[Stored dataset items]
_ _ _
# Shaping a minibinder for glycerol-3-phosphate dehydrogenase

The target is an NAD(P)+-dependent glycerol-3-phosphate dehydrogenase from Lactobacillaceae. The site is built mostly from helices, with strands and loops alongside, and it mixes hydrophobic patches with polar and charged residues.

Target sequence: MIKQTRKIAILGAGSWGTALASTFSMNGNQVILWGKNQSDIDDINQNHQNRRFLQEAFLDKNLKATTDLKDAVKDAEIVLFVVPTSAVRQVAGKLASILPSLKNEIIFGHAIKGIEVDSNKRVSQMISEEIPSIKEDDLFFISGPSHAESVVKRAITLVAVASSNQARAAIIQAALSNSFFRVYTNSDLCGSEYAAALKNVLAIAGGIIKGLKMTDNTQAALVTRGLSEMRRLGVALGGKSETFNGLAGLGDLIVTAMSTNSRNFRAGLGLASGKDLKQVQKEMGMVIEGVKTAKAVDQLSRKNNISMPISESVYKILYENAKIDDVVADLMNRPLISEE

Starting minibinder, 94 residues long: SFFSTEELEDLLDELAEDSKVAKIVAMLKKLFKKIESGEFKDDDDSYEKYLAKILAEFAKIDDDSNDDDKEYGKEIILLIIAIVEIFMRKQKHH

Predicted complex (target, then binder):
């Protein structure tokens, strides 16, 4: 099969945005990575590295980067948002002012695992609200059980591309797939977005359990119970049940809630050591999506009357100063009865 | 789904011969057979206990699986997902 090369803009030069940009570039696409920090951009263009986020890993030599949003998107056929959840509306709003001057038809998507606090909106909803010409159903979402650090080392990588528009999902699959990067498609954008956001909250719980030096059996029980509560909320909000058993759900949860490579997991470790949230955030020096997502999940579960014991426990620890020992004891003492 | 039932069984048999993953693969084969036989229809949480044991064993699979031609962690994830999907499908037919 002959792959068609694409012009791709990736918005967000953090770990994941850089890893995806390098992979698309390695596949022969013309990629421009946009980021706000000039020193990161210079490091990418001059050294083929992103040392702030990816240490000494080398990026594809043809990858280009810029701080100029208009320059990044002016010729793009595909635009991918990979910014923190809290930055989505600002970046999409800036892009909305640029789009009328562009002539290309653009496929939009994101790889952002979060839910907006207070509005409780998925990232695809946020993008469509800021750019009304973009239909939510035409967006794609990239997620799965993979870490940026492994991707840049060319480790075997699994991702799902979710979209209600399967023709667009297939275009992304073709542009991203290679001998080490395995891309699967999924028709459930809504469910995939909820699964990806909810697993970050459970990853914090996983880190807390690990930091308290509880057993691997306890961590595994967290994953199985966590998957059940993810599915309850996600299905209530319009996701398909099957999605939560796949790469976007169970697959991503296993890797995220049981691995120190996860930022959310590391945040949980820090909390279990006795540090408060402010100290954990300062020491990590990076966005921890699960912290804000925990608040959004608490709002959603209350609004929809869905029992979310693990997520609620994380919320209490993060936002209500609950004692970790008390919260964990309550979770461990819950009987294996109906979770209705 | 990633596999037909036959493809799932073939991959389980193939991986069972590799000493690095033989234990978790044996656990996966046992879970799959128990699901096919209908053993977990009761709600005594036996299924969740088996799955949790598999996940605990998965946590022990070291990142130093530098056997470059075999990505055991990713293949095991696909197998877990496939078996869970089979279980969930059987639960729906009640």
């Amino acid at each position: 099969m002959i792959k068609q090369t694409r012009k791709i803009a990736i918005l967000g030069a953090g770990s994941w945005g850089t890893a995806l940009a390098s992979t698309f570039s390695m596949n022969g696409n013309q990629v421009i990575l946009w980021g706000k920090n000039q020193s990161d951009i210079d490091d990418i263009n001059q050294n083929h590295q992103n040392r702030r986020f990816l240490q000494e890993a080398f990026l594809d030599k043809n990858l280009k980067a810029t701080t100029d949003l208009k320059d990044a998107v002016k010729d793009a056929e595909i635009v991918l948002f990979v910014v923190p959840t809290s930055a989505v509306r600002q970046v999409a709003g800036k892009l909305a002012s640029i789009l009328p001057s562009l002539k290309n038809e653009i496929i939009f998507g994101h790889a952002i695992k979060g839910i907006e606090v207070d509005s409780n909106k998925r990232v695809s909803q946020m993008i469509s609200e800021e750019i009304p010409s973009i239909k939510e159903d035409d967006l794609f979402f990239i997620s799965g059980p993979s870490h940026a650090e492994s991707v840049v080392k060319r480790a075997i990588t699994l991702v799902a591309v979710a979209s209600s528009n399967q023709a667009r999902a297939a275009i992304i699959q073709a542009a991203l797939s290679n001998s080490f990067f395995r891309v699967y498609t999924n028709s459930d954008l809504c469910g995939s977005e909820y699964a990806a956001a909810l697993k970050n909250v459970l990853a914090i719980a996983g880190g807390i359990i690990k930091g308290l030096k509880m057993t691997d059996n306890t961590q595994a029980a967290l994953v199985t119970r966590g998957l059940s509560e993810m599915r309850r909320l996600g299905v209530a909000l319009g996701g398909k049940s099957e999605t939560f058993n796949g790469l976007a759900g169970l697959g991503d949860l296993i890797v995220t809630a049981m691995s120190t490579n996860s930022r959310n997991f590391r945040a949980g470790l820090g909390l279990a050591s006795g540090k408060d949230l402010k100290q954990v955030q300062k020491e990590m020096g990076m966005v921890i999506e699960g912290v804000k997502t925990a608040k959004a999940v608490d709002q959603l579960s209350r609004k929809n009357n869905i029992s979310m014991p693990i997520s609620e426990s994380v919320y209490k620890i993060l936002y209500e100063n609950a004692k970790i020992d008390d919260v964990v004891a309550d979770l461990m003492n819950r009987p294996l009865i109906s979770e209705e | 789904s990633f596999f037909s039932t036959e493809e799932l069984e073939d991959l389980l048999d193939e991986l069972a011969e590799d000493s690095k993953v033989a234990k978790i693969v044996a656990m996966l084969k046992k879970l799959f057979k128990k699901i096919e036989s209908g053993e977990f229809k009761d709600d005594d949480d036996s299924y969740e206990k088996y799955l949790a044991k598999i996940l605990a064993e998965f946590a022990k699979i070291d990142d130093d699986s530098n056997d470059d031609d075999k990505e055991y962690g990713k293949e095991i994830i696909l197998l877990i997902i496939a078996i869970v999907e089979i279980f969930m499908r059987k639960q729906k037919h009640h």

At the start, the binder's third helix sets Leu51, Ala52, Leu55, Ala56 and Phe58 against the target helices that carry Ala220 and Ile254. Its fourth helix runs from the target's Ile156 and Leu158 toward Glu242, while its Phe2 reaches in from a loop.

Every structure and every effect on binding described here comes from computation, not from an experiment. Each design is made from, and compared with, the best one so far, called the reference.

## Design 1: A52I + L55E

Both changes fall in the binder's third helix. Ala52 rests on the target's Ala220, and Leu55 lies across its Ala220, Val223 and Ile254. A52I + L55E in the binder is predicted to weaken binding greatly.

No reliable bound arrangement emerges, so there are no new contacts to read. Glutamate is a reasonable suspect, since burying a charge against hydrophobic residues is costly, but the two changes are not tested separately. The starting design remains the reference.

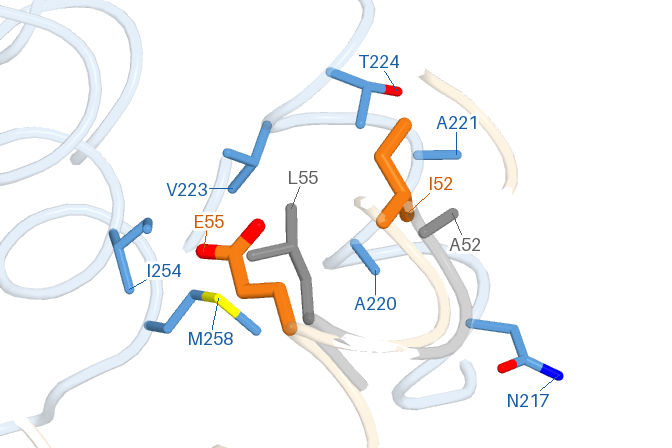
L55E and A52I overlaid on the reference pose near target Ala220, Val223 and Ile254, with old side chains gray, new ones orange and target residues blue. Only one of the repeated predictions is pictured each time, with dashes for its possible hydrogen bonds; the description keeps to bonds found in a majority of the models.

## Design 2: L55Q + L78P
_ _ _
Task statement: The answer should contain only the lines from the first line of the entries through the line holding "Predicted complex (target, then", each exactly as written.

Written answer:
# Shaping a minibinder for glycerol-3-phosphate dehydrogenase

The target is an NAD(P)+-dependent glycerol-3-phosphate dehydrogenase from Lactobacillaceae. The site is built mostly from helices, with strands and loops alongside, and it mixes hydrophobic patches with polar and charged residues.

Target sequence: MIKQTRKIAILGAGSWGTALASTFSMNGNQVILWGKNQSDIDDINQNHQNRRFLQEAFLDKNLKATTDLKDAVKDAEIVLFVVPTSAVRQVAGKLASILPSLKNEIIFGHAIKGIEVDSNKRVSQMISEEIPSIKEDDLFFISGPSHAESVVKRAITLVAVASSNQARAAIIQAALSNSFFRVYTNSDLCGSEYAAALKNVLAIAGGIIKGLKMTDNTQAALVTRGLSEMRRLGVALGGKSETFNGLAGLGDLIVTAMSTNSRNFRAGLGLASGKDLKQVQKEMGMVIEGVKTAKAVDQLSRKNNISMPISESVYKILYENAKIDDVVADLMNRPLISEE

Starting minibinder, 94 residues long: SFFSTEELEDLLDELAEDSKVAKIVAMLKKLFKKIESGEFKDDDDSYEKYLAKILAEFAKIDDDSNDDDKEYGKEIILLIIAIVEIFMRKQKHH

Predicted complex (target, then binder):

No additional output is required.